The crime drama-thriller has proven to be timelessly popular in both film and television. With Secret in Their Eyes, adapted from the Argentinian Academy award-winning El Secreto de Sus Ojos (The winner of the Best Foreign Language Oscar in 2010, directed by Juan José Campanella), we are offered one headlined by three top names in Chiwetel Ejiofor, Julia Roberts and Nicole Kidman.

Secret in Their Eyes is set in Los Angeles, and centres on the city’s district attorney’s office where two friends, Ray Karsten (Ejiofor) and Jess Cobb (Roberts) and newly-hired assistant DA Claire Sloan (Kidman) work. Against the backdrop of the then President George W. Bush’s controversial War on Terror, Ray has been assigned to the FBI’s counter-terrorism investigation team. When a young female body is found in a dumpster next to a mosque, Ray and Jess are called in to investigate and discover, much to their horror, that the body is that of Carolyn, Jess’s teenage daughter. Though it is not his case, Ray goes above and beyond to bring Jess a sense of closure by prosecuting the murderer, causing much distress to his team and putting his job at risk. Ray finds himself in a tug-of-war for authority with Claire, who he is helplessly attracted to. Another trial he faces, unbeknownst to him, is that the criminal he seeks is institutionally protected. Thirteen years later, though Ray has gone into the private sector, he returns to the DA office, determined to reopen the case and have the matter resolved once and for all.

Ejiofor does his best with what is essentially a two-dimensional character. Kidman portrays the alternately sweet and stringent Claire effortlessly, allowing her natural illustriousness to shine throughout. Roberts provides the most enthralling performance. Her turn as the broken-hearted mother is stirring, and her unpredictability is intriguing to watch. Hers is also the only character that undergoes any kind of change and development.

Unfortunately, one is forced to question where  the sense of anticipation and exhilaration that writer-director Billy Ray brought to his previous scriptwriting credits (like Captain Philips and The Hunger Games) has gone.
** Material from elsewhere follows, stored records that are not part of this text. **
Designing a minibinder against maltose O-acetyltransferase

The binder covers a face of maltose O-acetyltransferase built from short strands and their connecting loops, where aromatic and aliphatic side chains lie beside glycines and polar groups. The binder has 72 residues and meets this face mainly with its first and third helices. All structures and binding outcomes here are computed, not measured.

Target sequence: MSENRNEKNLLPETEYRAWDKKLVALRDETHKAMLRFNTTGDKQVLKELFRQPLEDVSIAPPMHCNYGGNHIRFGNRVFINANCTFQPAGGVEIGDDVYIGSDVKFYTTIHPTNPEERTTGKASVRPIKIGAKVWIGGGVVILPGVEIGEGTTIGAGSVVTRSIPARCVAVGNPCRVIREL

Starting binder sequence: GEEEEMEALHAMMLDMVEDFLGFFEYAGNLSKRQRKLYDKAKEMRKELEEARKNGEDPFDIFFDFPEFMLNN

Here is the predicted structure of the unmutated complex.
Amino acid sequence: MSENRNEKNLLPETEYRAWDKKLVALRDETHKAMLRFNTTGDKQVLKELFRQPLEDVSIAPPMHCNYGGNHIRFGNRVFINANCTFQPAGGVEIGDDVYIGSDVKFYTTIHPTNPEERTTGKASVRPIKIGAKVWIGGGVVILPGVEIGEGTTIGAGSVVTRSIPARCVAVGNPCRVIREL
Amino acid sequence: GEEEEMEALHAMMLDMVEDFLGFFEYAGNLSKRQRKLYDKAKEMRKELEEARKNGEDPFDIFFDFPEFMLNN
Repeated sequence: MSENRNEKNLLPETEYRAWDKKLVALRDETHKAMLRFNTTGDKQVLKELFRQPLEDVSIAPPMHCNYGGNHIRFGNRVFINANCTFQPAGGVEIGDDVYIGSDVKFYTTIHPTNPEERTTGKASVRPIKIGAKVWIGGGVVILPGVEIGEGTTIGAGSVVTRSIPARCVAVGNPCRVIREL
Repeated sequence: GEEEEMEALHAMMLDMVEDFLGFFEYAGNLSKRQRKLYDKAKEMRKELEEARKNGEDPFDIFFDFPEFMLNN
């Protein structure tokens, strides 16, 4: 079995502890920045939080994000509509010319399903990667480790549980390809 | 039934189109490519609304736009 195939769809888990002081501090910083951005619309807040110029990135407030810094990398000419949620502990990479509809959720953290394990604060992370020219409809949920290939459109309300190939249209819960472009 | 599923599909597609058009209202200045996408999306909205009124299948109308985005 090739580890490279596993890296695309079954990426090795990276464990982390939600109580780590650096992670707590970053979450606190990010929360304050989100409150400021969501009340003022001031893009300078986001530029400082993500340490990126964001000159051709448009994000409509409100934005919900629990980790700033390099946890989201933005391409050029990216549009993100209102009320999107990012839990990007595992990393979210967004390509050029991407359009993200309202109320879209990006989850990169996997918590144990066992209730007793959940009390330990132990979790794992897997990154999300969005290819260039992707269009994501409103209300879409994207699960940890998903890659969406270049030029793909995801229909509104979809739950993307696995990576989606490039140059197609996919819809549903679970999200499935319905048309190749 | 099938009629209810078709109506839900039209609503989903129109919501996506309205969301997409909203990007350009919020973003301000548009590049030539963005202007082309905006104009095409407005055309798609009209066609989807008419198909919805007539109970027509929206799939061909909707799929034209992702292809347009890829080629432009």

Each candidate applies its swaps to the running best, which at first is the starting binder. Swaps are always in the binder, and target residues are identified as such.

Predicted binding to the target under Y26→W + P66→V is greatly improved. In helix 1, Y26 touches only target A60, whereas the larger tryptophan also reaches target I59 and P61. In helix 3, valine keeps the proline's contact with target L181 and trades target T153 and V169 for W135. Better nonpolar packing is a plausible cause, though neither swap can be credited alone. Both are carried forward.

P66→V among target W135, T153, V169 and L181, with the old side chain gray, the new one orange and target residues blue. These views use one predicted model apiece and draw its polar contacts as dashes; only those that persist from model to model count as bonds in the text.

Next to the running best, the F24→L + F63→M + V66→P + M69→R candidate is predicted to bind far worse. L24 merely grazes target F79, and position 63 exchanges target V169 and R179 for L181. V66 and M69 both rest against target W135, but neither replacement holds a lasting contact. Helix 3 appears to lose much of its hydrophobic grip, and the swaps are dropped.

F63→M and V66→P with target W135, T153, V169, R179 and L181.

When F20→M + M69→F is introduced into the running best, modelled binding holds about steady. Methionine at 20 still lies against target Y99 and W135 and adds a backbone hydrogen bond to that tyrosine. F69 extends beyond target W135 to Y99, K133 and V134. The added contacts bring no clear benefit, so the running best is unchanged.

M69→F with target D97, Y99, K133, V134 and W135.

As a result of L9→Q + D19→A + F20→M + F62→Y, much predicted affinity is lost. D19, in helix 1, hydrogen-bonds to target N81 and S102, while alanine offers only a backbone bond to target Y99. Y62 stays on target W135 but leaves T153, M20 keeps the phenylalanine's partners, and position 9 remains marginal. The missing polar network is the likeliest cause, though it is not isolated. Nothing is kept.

Just as El Secreto de Los Ojos provided a sociopolitical critique of Argentinian history, there seems to be an underlying commentary on Bush’s ‘War on Terror’ in Secret in Their Eyes but it is never overtly critical, the plot focusing instead on flat character drama. The audience is confronted by a country fuelled by paranoia, but this setting feels dropped in without being properly thought out. After New York is attacked, all are convinced that LA is the next target, but one gets the sense that this story comes too late and at the same time is not historically exploratory. On the other hand, the twist ending does provide an interesting take on America’s system of crime and punishment, and on its rather deranged prison systems.

With a classic generic opening, in the rape and murder of a young attractive girl, and an unrequited love story to give a tug on the heart strings weaved into the plotline, Secret in Their Eyes brings nothing new to the table. In spite of its clearly talented cast, the characters are uninteresting, the narrative is for the most part predictable, and it is disappointingly lacking in thrill factor.